第一王子に、転生令嬢のハーブティーを


 そうなのだ。ニーナが自ら毒を飲んで倒れたなら──ノアはそうだと確信しているが──動機は何だろう。



 アリシアを陥れたとして、果たしてニーナに何の得があるのだろうか。むしろリスクが高すぎやしないか。

 死にはしないとはいえ、ニーナは二日ほど目を覚まさなかったというし、貴族の令嬢を陥れるようなことをして、露見したらただでは済まない。
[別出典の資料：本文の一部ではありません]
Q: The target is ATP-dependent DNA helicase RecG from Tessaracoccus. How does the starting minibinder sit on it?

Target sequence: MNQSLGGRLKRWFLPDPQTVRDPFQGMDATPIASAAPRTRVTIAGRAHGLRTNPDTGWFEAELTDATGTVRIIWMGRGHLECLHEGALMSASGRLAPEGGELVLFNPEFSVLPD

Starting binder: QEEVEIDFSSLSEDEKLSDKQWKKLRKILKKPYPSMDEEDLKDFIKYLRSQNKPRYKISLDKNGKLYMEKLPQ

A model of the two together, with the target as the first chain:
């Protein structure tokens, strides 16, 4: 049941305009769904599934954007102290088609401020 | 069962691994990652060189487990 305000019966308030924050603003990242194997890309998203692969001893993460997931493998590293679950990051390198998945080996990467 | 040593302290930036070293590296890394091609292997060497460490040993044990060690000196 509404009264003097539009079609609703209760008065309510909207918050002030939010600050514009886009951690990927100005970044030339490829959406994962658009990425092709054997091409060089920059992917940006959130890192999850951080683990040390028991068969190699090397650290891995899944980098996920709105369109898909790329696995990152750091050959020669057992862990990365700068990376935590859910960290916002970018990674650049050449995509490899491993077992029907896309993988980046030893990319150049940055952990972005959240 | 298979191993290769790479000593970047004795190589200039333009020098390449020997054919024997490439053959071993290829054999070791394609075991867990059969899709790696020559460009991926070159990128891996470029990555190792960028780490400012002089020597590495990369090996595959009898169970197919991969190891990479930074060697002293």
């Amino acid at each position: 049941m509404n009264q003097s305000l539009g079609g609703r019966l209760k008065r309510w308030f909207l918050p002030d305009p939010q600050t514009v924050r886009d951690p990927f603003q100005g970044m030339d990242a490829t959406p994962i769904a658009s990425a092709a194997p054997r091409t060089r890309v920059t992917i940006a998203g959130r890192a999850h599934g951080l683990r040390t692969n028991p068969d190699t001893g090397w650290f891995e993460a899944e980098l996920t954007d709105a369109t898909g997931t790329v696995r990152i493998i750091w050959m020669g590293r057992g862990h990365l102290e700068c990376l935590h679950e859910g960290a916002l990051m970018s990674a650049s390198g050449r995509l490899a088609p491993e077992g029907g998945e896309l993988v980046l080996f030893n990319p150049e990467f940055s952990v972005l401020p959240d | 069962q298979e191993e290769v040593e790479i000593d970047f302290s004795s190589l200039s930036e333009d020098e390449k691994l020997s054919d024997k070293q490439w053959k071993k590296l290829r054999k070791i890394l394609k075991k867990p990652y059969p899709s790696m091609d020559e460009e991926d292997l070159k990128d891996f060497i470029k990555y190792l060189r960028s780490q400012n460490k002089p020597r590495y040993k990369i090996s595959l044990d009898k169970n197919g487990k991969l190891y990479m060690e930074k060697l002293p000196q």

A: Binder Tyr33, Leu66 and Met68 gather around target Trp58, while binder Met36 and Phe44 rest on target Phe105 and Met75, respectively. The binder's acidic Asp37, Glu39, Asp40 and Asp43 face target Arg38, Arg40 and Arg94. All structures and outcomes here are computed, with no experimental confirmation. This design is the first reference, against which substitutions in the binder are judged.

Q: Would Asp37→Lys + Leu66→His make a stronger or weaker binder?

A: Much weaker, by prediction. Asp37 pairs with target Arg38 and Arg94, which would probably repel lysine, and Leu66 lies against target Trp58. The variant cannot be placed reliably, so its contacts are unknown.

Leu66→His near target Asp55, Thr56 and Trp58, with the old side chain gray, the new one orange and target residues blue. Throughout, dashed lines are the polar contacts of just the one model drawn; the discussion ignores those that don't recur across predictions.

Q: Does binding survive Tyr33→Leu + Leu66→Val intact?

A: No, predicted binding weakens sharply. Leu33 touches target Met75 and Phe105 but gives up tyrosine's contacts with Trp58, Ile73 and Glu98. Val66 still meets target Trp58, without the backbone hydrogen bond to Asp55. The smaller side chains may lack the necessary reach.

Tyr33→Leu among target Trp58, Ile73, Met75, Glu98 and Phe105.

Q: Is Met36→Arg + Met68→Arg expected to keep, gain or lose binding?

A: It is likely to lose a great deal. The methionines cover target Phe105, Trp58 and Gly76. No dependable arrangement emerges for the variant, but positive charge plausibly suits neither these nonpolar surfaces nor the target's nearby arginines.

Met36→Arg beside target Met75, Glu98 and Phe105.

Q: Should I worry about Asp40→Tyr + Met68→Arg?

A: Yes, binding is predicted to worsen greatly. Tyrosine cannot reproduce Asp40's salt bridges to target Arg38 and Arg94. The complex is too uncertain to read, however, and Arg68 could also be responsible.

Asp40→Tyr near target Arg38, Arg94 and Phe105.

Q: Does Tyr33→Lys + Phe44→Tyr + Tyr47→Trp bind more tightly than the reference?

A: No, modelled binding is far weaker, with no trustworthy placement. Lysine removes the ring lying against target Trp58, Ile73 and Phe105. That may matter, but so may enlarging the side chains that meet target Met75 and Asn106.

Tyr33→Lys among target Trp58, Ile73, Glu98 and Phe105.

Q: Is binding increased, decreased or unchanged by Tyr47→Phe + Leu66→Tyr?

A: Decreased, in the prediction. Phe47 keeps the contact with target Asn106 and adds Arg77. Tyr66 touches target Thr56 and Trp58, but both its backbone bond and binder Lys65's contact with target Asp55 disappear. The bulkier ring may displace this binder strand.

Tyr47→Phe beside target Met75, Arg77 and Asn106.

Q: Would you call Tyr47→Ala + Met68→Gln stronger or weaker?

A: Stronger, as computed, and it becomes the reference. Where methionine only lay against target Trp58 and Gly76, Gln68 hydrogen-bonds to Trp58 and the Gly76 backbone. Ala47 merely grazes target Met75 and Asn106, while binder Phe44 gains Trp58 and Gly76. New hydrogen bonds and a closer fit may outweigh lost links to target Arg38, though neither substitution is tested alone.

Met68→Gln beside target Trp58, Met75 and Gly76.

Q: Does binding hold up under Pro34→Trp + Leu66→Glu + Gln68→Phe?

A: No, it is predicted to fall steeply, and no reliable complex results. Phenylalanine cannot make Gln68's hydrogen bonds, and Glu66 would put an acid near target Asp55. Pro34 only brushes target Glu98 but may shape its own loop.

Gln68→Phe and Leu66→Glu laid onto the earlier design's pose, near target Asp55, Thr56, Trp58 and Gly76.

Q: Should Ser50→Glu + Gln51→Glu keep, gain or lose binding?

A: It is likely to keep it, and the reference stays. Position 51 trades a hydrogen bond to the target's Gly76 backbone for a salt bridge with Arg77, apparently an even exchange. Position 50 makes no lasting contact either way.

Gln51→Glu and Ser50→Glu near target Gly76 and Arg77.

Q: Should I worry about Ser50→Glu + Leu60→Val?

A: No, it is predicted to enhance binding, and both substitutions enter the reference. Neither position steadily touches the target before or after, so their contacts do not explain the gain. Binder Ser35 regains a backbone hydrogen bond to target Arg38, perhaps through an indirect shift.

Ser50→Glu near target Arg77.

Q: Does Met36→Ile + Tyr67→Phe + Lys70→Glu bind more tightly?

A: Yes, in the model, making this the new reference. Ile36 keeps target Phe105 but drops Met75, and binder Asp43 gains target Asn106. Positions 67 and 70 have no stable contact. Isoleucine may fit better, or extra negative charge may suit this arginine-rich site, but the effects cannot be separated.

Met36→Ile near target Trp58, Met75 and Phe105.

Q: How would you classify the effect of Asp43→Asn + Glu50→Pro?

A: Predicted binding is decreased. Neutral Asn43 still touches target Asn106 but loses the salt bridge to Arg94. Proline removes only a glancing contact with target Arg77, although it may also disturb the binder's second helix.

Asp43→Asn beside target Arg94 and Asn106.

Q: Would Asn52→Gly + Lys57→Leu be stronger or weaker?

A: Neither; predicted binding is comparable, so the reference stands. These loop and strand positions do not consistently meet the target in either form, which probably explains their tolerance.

「彼女はヒロインなのよ。そんなことするはずないわ。わざわざそんなことをしなくたってハッピーエンドが待っているんだし」



 アリシアがポツリと独りごちた。



女主人公(ヒロイン)?ハッピーエンド?)



 断片的にしか聞き取れなかったが、突然ロマンス小説の話でもはじめたのだろうか。



 何にせよ、アリシアが精神的に疲れきっているのは間違いない。

 外に出るのが好きなアリシアが、ここ数日ずっと屋敷にこもりっぱなし。心の支えであったハーブティーには恐怖心を抱いてしまう。


 ノアは胸の前でグッと拳を握った。



「お嬢様。わたくしにお任せください」


「え?」


「お嬢様が心からの笑顔でいられる環境をつくる。それが、わたくしの仕事であり、貴女様への恩返しです」



 困惑したようなアリシアに、ノアは力強く微笑みかけた。